= Legal cost finance =

Legal cost finance (or legal cost credit) is an alternative funding solution to traditional legal financing (or litigation funding in United Kingdom).

Unlike litigation funding, which is limited to contentious legal cases and claims a stake in the proceeds of a case outcome, legal cost finance is a funding alternative that offers consumers payment plans (on the basis of credit facilities) to cover legal costs of both contentious and non-contentious matters. Effectively, legal cost finance is a specialised financing solution that spreads the cost of legal services over an extended period and enables consumers to repay their legal bills via instalments.

For lawyers, legal cost finance provides the assurance of on-time bill payment and minimisation of disputes over legal costs. A third-party arranger (specialised broker) installs the payment plan facility and settles legal costs on the client's behalf using the credit funds (usually held in escrow accounts). If a dispute over a legal bill arises, the broker can 'quarantine' the dispute to prevent stalling of the legal matter. That is, the disputed bill is placed in abeyance until a later date (usually after completion of the legal case) whilst the lawyer continues to be paid from the credit facility. The disputed bill is later revisited in the context of the case outcome – normally the client will forfeit the dispute in the event of a successful case result, and vice versa (i.e. the lawyer will forfeit the dispute in the event of an unsuccessful case outcome).

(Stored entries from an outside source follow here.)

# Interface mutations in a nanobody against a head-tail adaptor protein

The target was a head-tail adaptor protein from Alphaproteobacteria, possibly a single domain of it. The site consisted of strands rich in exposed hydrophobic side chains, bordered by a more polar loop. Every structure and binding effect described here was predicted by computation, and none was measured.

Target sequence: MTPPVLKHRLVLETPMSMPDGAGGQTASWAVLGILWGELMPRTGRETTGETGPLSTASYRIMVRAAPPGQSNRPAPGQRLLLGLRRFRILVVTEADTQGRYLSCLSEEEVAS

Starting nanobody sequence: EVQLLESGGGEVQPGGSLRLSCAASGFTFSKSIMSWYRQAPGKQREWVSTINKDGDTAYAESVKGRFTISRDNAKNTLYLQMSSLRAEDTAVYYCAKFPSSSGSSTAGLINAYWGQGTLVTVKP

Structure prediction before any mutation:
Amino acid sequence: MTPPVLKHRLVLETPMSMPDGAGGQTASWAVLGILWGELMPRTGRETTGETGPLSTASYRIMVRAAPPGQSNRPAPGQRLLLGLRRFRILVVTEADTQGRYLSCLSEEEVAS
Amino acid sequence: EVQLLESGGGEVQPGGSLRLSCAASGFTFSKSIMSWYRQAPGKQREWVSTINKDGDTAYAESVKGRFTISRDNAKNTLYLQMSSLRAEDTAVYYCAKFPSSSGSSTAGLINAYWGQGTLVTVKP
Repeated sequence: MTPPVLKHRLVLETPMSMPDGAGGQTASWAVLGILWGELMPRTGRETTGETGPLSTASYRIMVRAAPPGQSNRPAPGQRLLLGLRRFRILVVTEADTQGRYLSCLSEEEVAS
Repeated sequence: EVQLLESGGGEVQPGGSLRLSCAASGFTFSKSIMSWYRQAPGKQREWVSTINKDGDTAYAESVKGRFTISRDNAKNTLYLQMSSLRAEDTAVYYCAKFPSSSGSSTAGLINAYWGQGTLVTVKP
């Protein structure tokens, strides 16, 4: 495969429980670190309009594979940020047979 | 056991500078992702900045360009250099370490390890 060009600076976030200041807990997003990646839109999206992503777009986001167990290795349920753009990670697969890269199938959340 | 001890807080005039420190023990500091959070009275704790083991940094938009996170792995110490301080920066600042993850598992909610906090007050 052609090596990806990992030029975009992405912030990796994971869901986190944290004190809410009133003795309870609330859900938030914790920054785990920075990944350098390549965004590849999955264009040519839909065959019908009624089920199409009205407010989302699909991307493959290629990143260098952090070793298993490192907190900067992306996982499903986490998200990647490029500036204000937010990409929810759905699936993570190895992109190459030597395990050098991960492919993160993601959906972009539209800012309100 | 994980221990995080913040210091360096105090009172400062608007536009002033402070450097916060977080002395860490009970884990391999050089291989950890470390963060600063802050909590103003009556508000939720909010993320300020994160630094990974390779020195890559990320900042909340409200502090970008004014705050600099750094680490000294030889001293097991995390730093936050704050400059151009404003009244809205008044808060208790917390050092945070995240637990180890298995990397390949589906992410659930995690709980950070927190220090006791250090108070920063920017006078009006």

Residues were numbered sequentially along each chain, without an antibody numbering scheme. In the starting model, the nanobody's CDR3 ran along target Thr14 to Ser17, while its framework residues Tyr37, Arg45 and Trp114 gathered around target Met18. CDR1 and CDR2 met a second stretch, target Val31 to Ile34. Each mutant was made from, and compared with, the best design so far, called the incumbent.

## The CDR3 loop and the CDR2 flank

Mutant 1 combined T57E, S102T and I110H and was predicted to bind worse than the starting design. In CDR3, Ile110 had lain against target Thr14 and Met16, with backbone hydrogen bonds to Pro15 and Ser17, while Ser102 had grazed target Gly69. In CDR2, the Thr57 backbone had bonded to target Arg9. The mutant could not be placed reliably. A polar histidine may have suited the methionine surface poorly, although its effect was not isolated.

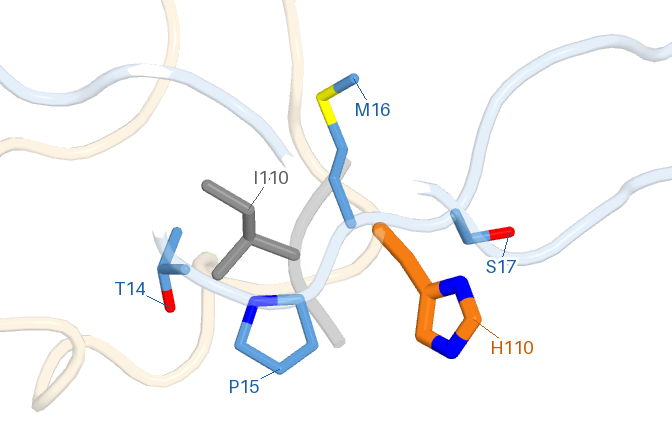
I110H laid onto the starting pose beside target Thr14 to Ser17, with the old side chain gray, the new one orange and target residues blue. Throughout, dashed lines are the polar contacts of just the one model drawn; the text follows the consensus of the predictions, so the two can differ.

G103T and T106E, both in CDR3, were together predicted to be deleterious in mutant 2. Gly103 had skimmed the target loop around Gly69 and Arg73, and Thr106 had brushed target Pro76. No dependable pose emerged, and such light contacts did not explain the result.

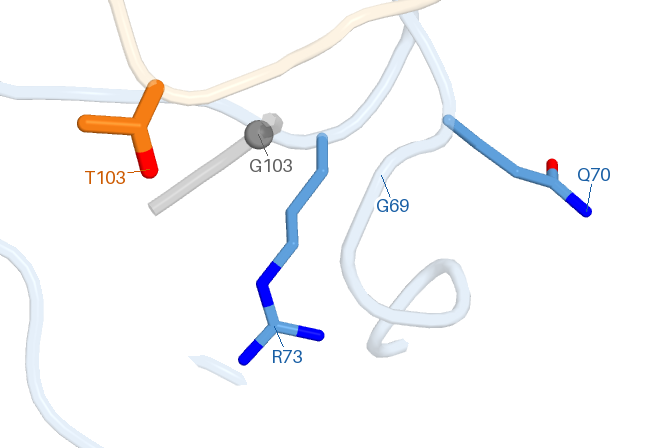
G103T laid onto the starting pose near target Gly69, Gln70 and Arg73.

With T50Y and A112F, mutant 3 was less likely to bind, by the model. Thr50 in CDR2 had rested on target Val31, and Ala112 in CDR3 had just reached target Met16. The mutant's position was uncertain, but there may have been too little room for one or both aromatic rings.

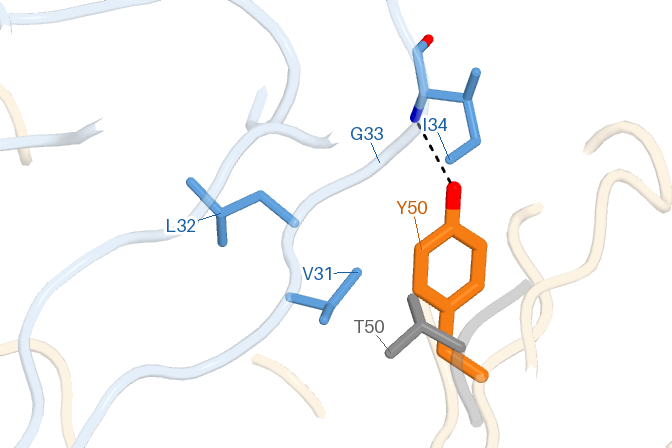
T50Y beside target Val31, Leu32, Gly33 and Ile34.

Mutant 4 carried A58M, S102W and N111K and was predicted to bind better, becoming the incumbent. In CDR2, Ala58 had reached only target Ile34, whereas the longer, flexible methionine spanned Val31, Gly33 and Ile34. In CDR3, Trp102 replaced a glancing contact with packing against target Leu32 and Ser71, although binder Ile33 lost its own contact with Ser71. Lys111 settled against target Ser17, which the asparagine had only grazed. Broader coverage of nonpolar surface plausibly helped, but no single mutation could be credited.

Legal cost finance can function as a cost-neutral credit facility. That is, the charges associated with legal cost finance (arrangement fees and interest) can be absorbed by the lawyer (directly or by discounts on legal fees), enabling the client to effectively pay legal bills without incurring additional costs. Lawyers are usually forthcoming about covering client's charges associated with legal cost finance on the client's behalf in exchange for the payment assurances they receive from the broker over their bills.

For consumers of legal services, legal cost finance is an alternative to the payment of significant up-front costs to lawyers on the basis of a retainer agreement. Effectively, therefore, LCF makes legal services more affordable.

Consumers can apply for LCF solely on the basis of their credit history because the specialised loans are provided on an unsecured basis. However, in certain large legal matters security over loans will be required.

LCF primarily relies on a report from the acting lawyer stating the merits of the case, which is assessed by the broker. This is designed to protect consumers from potentially irresponsible advice and to prevent the court system from cluttering by unmeritorious cases.

LCF was first launched in the United Kingdom by an independent law broker, Dr Yuri Rapoport in October 2013.